Is there any other package that runs Garson algorithm on MLP with 2 hidden layers?
Also, is there any other approach to calculate the importance of variables in a MLP apart from Garson algorithm?
 A: Why not trying the same approach as the one used for random forests ? Given a train/test set split of the data, you train your model then test it and observe the error.
Now, for each column of the test set, generate a random permutation of the elements and observe the new error. If the change observed is not important, then the predictor had little impact on the forecast.
For a more accurate estimation of the importance, you can perform a K-fold CV instead of just splitting the data.
I never saw anyone using it with neural networks. However, it applies successfully to SVMs.
The good thing with this approach is that it is completely independent of the learning method you are using - you can implement it once and for all.
A: Have you considered the Eric-Wan diagrammatic jacobian with the Delta rule? 
There are two parts to this. 


*

*The first is the (revolutionary) diagrammatic Jacobian. Before Wan
the gradients were each analytically derived, and a single learning
approach could be a thesis. He gave a general solution for the field.
(here is the link)

*The second part is the delta method.

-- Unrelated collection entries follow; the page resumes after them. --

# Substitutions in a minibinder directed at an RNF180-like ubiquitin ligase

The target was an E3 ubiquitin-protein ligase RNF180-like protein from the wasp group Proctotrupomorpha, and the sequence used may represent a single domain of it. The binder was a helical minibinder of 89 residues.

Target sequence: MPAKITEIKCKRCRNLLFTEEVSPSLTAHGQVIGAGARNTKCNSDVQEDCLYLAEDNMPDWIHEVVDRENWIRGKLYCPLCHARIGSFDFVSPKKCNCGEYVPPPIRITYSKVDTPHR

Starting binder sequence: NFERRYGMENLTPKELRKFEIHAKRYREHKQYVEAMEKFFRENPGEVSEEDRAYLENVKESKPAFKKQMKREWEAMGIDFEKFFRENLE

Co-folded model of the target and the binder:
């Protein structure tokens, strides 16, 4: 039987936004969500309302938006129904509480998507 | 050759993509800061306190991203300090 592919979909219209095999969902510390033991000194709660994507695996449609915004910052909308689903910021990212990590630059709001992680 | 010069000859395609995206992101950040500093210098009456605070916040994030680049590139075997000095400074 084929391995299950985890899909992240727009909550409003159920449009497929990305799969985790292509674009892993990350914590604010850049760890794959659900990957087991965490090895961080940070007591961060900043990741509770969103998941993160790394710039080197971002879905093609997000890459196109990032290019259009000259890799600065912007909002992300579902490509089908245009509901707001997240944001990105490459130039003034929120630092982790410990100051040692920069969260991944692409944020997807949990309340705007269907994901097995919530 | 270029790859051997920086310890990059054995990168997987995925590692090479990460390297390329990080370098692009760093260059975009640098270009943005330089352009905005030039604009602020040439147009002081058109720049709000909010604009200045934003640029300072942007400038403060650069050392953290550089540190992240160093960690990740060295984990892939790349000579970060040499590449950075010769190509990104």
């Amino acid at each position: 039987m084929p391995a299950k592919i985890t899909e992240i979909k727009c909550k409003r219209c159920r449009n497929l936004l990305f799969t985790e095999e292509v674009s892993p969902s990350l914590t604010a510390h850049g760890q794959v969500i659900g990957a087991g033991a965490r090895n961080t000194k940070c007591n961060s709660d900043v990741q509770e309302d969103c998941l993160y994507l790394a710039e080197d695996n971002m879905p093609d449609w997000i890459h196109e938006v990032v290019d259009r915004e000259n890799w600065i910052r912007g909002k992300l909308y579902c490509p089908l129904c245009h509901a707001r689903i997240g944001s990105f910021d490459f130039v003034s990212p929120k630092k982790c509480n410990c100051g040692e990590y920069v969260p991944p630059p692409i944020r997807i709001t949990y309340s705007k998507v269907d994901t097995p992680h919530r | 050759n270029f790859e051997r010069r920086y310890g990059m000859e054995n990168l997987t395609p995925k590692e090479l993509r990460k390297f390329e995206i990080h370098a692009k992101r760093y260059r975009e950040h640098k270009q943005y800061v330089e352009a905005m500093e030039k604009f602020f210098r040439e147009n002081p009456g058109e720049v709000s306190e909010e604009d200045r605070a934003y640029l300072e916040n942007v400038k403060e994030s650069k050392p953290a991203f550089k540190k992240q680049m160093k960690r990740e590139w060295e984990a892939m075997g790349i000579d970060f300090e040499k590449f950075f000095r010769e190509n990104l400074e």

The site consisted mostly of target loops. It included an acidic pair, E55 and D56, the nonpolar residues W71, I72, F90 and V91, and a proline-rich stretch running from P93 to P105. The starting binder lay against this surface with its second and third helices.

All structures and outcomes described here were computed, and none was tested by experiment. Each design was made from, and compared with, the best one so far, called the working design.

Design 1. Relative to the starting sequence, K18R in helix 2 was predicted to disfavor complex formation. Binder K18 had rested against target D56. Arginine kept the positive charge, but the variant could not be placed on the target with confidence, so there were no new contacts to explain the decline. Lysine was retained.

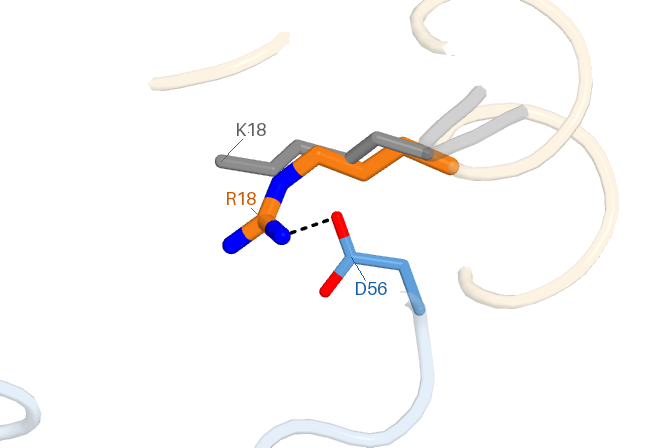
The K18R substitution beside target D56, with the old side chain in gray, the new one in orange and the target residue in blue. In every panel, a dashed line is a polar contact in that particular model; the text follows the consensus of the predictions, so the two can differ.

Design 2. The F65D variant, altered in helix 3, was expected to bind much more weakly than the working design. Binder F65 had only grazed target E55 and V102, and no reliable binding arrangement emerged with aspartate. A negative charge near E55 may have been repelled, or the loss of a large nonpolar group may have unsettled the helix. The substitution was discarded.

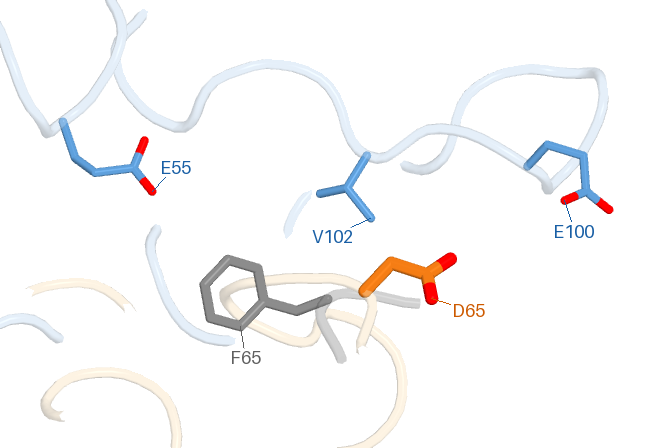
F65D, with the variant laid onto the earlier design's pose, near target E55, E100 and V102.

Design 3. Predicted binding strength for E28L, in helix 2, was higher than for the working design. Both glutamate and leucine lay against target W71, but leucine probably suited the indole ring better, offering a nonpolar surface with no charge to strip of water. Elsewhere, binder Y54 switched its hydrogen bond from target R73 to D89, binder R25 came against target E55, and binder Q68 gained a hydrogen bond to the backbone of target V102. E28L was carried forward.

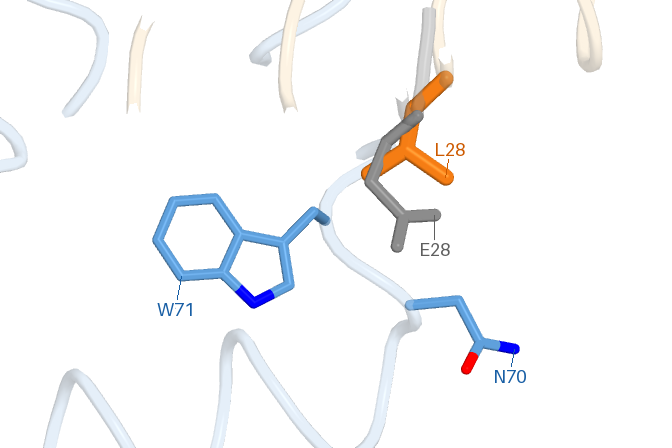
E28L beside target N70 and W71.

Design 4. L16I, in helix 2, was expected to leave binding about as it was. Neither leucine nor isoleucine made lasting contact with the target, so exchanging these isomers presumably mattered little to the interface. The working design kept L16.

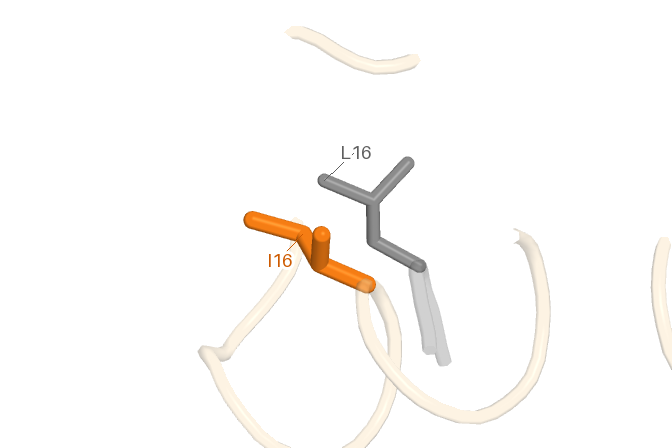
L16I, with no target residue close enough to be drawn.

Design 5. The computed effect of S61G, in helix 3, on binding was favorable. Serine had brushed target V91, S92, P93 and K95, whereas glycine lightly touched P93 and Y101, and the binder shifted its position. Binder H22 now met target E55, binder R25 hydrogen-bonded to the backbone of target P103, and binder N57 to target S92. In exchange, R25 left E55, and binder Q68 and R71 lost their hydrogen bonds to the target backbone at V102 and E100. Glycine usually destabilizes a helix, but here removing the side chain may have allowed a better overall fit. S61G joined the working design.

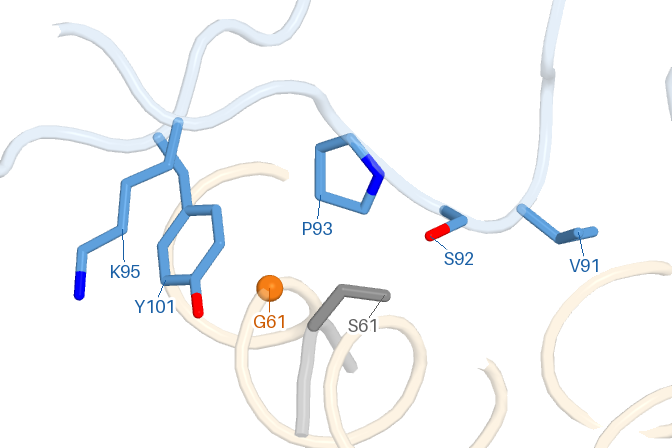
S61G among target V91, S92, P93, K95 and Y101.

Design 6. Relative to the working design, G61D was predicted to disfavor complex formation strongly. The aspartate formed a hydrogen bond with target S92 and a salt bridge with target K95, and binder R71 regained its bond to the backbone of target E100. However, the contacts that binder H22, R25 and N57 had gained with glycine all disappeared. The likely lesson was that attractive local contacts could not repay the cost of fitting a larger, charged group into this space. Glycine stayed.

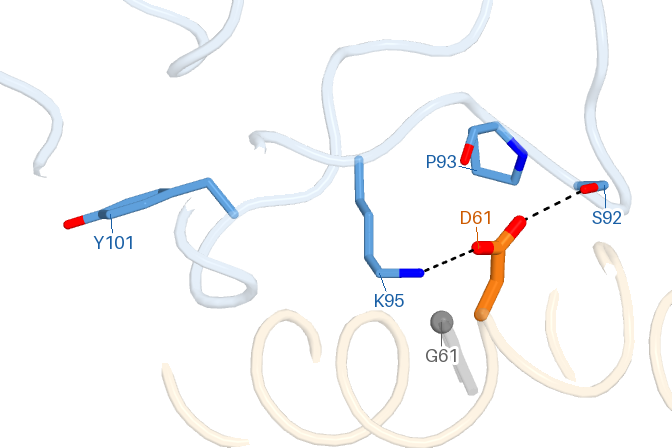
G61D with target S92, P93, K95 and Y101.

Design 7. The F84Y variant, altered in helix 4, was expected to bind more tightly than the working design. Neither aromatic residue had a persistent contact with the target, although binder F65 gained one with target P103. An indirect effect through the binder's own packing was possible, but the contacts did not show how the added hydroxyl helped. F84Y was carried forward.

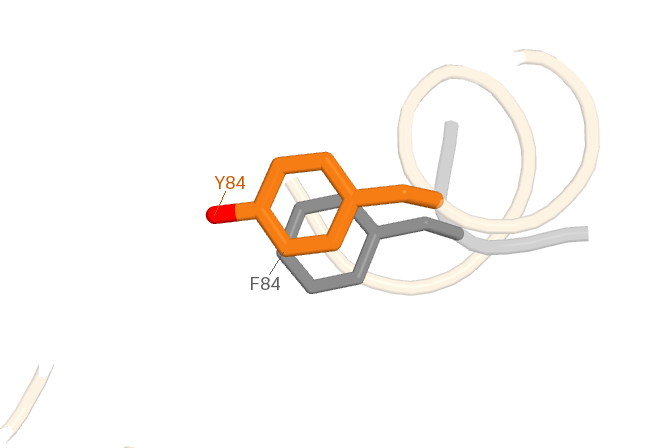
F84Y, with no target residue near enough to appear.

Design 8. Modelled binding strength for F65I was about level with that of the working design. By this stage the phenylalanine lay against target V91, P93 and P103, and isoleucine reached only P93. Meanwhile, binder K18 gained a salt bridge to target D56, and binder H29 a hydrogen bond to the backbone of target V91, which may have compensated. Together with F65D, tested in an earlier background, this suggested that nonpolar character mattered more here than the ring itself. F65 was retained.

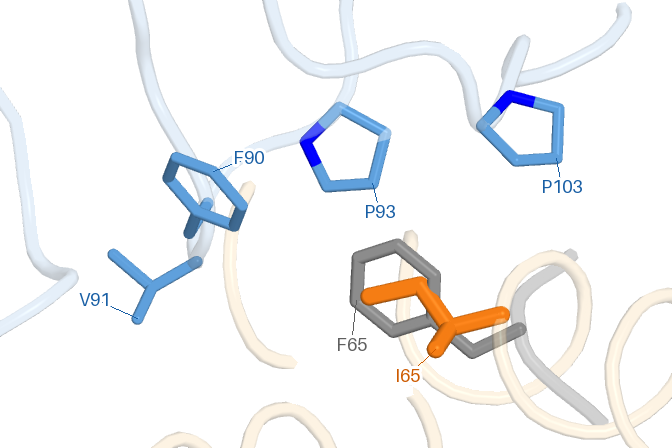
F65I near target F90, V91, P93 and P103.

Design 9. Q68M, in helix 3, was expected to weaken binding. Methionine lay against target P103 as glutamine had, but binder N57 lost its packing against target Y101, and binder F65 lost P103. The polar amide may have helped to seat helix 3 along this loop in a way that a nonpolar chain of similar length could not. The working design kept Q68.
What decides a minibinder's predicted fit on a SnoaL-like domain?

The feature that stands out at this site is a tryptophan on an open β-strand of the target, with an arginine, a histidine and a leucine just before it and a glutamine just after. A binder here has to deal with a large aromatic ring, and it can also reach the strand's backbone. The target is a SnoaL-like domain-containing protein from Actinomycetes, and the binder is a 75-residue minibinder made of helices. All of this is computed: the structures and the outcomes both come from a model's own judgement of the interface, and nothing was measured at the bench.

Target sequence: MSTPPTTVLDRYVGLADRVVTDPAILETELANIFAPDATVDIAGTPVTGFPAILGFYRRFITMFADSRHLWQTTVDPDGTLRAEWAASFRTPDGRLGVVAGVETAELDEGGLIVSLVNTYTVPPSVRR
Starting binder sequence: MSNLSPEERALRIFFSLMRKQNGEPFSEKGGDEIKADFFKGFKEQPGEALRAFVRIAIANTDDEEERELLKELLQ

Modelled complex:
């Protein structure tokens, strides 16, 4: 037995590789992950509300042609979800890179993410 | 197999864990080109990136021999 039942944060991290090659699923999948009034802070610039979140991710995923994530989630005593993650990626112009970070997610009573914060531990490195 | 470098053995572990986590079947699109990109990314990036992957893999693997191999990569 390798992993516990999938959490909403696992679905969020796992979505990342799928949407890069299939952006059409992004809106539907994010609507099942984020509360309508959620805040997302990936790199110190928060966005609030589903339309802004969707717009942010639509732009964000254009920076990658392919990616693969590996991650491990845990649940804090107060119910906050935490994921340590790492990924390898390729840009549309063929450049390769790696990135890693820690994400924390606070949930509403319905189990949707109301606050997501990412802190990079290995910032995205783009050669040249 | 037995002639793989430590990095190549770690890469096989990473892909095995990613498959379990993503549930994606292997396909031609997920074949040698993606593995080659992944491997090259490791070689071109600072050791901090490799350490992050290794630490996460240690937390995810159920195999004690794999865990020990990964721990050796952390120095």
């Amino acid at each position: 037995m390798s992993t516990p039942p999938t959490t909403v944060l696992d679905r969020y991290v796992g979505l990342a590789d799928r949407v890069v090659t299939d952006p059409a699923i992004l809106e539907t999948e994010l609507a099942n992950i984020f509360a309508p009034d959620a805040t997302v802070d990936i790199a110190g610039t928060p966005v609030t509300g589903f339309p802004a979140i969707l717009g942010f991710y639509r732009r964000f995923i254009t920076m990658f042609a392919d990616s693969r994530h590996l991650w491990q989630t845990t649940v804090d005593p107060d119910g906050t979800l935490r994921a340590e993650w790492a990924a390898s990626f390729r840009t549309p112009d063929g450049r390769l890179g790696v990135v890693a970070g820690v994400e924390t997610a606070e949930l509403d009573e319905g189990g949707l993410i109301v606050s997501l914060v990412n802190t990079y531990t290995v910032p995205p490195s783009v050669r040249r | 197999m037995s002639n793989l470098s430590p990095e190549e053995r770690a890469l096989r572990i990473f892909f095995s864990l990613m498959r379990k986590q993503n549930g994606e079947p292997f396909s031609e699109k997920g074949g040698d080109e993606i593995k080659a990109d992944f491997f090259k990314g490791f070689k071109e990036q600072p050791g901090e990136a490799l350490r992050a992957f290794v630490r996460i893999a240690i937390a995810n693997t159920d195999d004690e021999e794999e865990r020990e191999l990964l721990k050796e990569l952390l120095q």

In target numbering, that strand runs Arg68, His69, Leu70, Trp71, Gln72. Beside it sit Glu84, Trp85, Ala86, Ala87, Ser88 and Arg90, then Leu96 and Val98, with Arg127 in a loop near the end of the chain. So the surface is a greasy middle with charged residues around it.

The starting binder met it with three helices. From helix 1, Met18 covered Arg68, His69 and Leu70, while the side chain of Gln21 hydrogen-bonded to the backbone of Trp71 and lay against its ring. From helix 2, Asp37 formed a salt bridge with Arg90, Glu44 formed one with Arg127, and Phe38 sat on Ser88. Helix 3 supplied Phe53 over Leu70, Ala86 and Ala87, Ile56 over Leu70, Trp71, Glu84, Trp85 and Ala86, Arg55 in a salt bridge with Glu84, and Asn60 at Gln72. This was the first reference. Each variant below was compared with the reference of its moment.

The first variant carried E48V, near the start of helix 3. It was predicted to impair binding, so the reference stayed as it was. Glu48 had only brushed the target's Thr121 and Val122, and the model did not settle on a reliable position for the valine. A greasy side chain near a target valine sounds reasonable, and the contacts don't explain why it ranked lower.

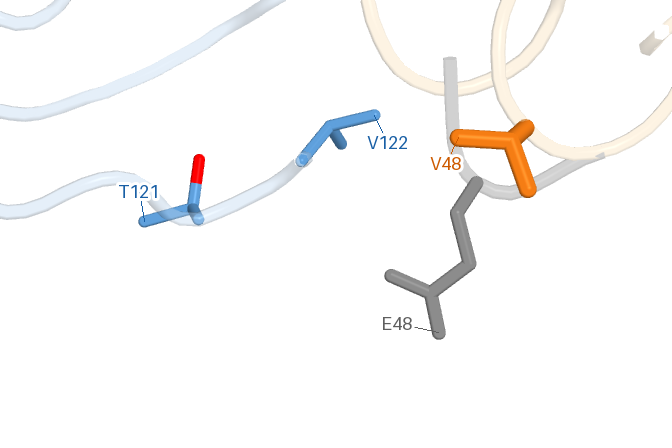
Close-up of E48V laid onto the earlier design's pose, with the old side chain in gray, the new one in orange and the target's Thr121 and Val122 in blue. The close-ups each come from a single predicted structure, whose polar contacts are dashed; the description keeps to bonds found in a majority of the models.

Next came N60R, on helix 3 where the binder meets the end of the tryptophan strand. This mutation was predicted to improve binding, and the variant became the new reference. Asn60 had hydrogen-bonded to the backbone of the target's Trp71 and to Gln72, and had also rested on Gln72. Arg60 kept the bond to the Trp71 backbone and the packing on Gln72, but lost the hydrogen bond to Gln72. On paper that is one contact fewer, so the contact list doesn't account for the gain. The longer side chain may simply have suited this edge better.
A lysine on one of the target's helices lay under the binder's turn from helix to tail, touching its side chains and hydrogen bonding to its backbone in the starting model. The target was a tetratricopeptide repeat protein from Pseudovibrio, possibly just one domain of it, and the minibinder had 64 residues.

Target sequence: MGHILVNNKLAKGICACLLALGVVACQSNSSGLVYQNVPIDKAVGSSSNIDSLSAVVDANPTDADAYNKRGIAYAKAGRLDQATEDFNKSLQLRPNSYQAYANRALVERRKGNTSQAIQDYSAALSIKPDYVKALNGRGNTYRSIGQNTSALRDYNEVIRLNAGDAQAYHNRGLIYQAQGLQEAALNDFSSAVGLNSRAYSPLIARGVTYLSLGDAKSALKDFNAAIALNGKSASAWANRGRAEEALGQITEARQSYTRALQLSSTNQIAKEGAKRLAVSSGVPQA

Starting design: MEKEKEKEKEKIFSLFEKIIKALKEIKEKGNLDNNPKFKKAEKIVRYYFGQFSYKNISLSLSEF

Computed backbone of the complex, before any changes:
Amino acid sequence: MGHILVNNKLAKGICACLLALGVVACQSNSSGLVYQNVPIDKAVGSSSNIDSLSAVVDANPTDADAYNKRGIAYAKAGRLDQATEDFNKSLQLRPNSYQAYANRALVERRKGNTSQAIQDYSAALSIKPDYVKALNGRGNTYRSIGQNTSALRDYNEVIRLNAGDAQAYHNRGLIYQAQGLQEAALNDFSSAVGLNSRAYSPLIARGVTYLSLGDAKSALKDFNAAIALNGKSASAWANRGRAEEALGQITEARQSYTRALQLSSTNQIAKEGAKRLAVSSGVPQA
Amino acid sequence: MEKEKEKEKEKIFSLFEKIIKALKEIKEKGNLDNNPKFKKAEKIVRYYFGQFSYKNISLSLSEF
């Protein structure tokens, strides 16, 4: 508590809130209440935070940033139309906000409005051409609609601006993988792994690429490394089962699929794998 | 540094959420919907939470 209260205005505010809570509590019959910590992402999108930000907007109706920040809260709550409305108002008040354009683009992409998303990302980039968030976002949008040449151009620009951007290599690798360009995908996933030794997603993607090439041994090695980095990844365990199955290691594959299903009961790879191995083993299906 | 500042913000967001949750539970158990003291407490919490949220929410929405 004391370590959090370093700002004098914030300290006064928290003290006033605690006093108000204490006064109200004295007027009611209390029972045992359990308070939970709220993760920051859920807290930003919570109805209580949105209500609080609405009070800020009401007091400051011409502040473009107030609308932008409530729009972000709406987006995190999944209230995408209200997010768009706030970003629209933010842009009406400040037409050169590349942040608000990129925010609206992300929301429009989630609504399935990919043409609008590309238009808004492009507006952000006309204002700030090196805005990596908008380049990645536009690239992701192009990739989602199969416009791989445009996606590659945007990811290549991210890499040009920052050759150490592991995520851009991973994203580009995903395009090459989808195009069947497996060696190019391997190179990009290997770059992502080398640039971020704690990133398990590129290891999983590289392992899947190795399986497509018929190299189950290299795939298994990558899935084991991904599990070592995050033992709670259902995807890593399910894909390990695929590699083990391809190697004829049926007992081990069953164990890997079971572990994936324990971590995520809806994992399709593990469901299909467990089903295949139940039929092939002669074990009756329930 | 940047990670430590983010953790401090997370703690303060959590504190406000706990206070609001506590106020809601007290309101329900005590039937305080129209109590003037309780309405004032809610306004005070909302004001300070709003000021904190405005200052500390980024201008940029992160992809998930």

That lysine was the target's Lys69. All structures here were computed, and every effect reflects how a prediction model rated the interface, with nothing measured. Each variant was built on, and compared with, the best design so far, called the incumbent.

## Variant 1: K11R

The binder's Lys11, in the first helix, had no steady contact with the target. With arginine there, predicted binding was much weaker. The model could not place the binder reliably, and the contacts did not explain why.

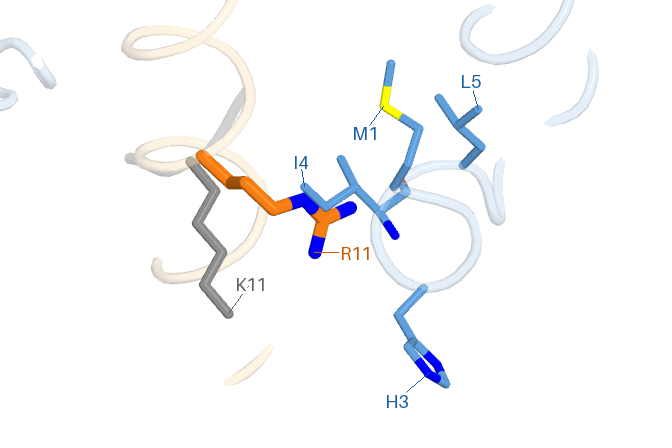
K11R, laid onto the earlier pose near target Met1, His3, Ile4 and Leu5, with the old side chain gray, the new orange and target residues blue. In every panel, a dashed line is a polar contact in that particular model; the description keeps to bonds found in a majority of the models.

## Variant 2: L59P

It relates to Jacobian to the
variance. (math.montana.edu/~parker/PattersonStats/Delta.pdf).


BTW: 
Here is a ref that suggests "Garson" is pretty bad. (http://www.massey.ac.nz/~mkjoy/pdf/Olden,Joy&DeathEM.pdf) 
Given that "sensitivity analysis" performs fairly well, you might like this link:
https://beckmw.wordpress.com/2013/10/07/sensitivity-analysis-for-neural-networks/